◆ **What this task involves**: Filter the lines below, keeping each one that holds "arginine".

::::

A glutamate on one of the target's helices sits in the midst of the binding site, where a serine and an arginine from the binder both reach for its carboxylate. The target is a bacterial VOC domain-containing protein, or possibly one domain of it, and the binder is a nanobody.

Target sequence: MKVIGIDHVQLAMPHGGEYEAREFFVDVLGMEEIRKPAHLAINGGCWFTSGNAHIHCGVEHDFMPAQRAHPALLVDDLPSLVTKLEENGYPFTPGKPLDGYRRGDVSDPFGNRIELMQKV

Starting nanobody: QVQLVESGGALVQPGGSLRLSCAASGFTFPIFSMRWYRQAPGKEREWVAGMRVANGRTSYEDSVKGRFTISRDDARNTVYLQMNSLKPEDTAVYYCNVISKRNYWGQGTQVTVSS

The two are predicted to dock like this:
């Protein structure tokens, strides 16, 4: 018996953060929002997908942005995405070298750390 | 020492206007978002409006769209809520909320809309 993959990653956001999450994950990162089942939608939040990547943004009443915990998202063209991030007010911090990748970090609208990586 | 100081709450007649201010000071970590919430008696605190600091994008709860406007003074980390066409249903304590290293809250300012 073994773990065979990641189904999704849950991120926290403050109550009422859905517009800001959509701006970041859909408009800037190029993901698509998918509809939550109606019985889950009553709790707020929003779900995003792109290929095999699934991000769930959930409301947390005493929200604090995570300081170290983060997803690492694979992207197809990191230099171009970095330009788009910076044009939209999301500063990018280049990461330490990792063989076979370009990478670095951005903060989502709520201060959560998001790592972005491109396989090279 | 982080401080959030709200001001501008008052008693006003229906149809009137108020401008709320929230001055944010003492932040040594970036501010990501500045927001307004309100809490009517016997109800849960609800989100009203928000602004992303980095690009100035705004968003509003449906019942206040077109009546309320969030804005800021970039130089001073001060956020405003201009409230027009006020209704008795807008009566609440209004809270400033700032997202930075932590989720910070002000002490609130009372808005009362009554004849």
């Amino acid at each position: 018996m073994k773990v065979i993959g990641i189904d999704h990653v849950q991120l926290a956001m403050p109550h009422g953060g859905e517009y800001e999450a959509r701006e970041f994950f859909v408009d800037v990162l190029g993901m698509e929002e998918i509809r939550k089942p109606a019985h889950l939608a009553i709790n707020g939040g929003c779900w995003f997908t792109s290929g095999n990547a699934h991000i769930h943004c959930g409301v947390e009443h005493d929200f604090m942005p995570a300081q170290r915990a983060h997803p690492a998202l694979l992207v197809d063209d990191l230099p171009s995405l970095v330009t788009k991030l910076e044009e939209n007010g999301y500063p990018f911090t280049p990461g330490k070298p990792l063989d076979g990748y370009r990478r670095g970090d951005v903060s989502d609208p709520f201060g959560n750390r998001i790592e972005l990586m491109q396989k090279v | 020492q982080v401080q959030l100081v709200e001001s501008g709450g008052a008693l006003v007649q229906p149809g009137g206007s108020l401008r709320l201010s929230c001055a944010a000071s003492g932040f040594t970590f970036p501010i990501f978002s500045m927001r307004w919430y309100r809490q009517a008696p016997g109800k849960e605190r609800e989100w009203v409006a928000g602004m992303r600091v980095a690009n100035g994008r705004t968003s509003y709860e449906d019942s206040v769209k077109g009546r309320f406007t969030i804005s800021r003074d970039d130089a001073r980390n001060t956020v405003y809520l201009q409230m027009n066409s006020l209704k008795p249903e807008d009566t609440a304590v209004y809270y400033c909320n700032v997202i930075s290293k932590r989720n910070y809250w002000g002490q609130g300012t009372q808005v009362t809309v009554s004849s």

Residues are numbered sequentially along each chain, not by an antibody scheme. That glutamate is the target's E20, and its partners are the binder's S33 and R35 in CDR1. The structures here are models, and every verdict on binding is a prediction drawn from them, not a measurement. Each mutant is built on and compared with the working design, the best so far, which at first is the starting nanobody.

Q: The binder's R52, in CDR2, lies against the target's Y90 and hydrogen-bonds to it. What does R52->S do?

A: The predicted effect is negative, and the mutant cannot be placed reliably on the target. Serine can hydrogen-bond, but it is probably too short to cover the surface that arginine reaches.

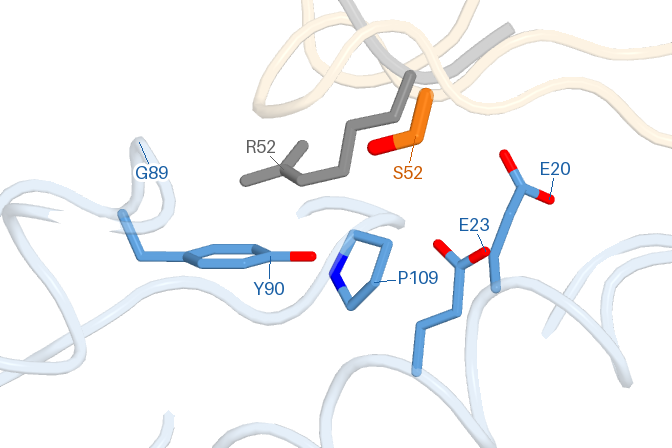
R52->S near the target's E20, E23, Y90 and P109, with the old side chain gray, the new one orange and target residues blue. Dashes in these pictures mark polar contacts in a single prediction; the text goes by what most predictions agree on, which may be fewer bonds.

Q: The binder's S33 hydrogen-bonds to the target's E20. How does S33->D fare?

::::

◆ **Written response**:
A glutamate on one of the target's helices sits in the midst of the binding site, where a serine and an arginine from the binder both reach for its carboxylate. The target is a bacterial VOC domain-containing protein, or possibly one domain of it, and the binder is a nanobody.
A: The predicted effect is negative, and the mutant cannot be placed reliably on the target. Serine can hydrogen-bond, but it is probably too short to cover the surface that arginine reaches.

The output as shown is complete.